Global cost functions using a dedicated propagator:

  • "knapsack" with parameters capacity: capacity weights: [(coefficient)*] to express a hard global reverse knapsack constraint (i.e., a linear constraint on 0/1 variables with >= operator) where capacity and coefficients (one for each variable in the scope) are positive or negative integers. Use negative numbers to express a linear constraint with <= operator. See below a simple example encoding v1+v2+v3+v4 >= 1.

    • example:

      myknapsack: {scope: [v1 v2 v3 v4]
               type : knapsack
               params: {
                  capacity: 1
                  weights: [1 1 1 1]
                  }
              }
      
  • "knapsackv" with parameters capacity: capacity weightedvalues: [([variable value coefficient])*] to express a hard global reverse knapsack constraint (i.e., a generalized linear constraint on domain variables with >= operator) where capacity and coefficients are positive or negative integers. Use negative numbers to express a generalized linear constraint with <= operator. Variables can be names or indices in the whole problem. They must also belong to the scope. See below a simple example encoding (v1=1)+(v2=1)+(v3=1)+(v4=1) >= 1.

    • example:

      myknapsackv: {scope: [v1 v2 v3 v4]
               type : knapsackv
               params: {
                  capacity: 1
                  weightedvalues: [[v1 1 1] [v2 1 1] [v3 1 1] [v4 1 1]]
                  }
              }
      
  • "clique" with parameters rhs: 1 values: [([(value)*])*] to express a hard global clique constraint to restrict the number of variables taking their value into a given set of values (one set per variable) to at most 1 occurrence for all the variables.

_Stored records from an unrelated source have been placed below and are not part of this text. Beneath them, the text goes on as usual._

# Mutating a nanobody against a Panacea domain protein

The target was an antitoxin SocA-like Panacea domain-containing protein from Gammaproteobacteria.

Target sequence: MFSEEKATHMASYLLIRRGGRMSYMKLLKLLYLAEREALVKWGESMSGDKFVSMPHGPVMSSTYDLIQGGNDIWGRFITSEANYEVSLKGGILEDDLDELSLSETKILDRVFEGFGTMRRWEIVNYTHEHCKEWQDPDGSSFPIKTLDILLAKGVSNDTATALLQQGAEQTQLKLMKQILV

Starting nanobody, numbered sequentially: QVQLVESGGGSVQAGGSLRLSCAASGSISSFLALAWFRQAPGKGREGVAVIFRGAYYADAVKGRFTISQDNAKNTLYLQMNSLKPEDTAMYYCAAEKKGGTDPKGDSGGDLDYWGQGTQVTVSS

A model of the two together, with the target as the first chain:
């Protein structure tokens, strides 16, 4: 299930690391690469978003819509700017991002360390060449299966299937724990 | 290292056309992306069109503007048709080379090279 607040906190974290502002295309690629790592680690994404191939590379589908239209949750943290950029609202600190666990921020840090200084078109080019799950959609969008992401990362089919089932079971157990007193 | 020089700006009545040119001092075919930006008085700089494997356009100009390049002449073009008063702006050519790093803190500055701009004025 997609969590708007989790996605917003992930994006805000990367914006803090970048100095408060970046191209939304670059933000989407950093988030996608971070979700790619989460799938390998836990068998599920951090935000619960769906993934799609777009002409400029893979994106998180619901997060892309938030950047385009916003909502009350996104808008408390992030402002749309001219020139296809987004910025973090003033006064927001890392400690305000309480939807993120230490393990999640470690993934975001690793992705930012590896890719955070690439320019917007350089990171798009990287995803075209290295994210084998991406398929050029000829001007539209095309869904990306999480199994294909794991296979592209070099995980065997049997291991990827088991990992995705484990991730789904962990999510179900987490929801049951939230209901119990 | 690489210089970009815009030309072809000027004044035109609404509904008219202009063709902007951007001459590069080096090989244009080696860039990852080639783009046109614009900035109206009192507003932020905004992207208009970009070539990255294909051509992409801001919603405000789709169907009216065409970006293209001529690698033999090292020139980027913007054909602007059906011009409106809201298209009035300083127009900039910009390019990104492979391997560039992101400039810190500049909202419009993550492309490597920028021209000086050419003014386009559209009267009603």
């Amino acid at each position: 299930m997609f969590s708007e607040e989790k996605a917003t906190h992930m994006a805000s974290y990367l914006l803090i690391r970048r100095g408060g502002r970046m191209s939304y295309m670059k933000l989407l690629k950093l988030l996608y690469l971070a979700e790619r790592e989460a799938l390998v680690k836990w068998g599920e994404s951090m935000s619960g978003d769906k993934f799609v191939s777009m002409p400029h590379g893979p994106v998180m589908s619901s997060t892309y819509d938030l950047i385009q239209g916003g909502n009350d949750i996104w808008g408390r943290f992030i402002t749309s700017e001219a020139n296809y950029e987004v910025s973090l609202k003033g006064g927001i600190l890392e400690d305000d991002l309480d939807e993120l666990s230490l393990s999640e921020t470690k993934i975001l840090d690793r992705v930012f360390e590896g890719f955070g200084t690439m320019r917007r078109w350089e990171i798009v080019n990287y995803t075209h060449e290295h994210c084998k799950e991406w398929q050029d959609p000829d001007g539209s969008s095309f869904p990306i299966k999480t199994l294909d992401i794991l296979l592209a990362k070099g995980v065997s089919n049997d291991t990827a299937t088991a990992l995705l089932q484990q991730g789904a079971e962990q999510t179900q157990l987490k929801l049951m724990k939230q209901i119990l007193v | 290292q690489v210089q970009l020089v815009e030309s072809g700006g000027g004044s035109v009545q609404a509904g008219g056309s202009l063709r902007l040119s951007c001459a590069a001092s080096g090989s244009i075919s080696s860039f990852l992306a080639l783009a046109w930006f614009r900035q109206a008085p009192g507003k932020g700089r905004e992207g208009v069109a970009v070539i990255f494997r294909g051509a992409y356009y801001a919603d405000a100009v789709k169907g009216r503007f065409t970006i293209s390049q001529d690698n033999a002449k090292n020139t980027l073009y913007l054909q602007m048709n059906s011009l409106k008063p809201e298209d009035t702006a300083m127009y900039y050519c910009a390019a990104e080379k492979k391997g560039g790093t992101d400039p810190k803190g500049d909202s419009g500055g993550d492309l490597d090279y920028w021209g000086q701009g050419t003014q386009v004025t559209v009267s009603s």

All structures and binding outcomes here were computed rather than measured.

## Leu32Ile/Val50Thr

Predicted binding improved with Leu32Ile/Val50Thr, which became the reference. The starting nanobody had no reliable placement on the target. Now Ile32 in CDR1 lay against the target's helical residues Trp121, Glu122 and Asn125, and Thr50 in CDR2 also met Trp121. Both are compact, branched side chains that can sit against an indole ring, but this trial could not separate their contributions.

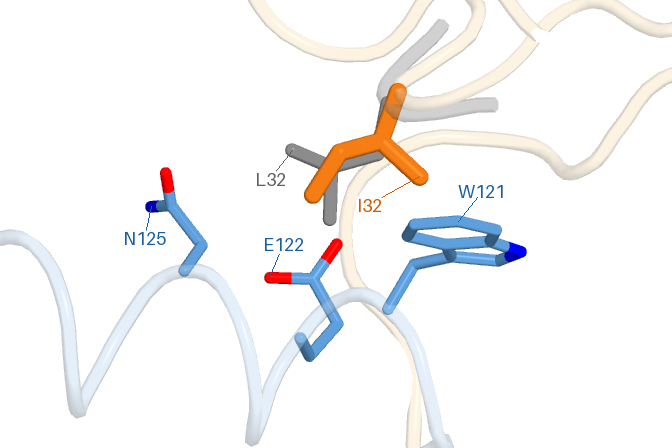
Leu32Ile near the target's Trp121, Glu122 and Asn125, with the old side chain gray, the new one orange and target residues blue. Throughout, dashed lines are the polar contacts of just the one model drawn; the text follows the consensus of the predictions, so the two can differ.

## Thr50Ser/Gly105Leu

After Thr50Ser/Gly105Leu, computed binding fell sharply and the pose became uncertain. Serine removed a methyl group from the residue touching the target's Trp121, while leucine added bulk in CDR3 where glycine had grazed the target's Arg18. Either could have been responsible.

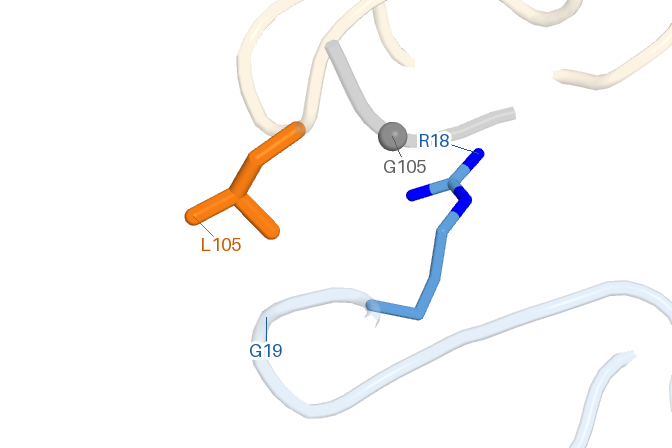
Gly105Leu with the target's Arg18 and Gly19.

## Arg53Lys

A clique of binary constraints must also be added to forbid any two variables from using both the restricted values.

    • example:

      f01: { scope: [v0 v1] defaultcost: 0 costs: [1 1 inf]}
      f02: { scope: [v0 v2] defaultcost: 0 costs: [1 1 inf]}
      f03: { scope: [v0 v3] defaultcost: 0 costs: [1 1 inf]}
      f12: { scope: [v1 v2] defaultcost: 0 costs: [1 1 inf]}
      f13: { scope: [v1 v3] defaultcost: 0 costs: [1 1 inf]}
      f23: { scope: [v2 v3] defaultcost: 0 costs: [1 1 inf]}
      myclique: {scope: [v0 v1 v2 v3]
               type : clique
               params: {
                  rhs: 1
                  values: [[1], [1], [1], [1]]
                  }
              }
      
  • "cfnconstraint" with parameters cfn: cost-function-network lb: cost ub: cost duplicatehard: value strongduality: value to express a hard global constraint on the cost of an input weighted constraint satisfaction problem in cfn format such that its valid solutions must have a cost value in [lb,ub[.

    • "duplicatehard" (0|1): if true then it assumes any forbidden tuple in the original input problem is also forbidden by another constraint in the main model (you must duplicate any hard constraints in your input model into the main model).

    • "strongduality" (0|1): if true then it assumes the propagation is complete when all channeling variables in the scope are assigned and the semantic of the constraint enforces that the optimum and ONLY the optimum on the remaining variables is between lb and ub.

    • example :

      name: {scope: [v1 v2 v4]
             type : cfnconstraint
             params: {
                cfn:
                  {
                  problem: {name: "subcfn", mustbe: "<1000.0"}
                  variables: {v1:2, v2:2, v4:2}
                  functions: {
                     {scope: [v1], costs: [0.0, -3.0]},
                     {scope: [v2], costs: [-1.0, 0.0]},
                     {scope: [v4], costs: [0.0, 2.0]}}
                  }
                lb : -1.0
                ub : 0.0
                duplicatehard: 0
                strongduality: 0
                }
             }
      

    Warning: the same floatting-point precision and optimization sense (minimization or maximization) should be used by the encapsulated cost function network and the main model. Warning: the list of variables of the encapsulated cost function network should be exactly the same as the scope (and with the same order).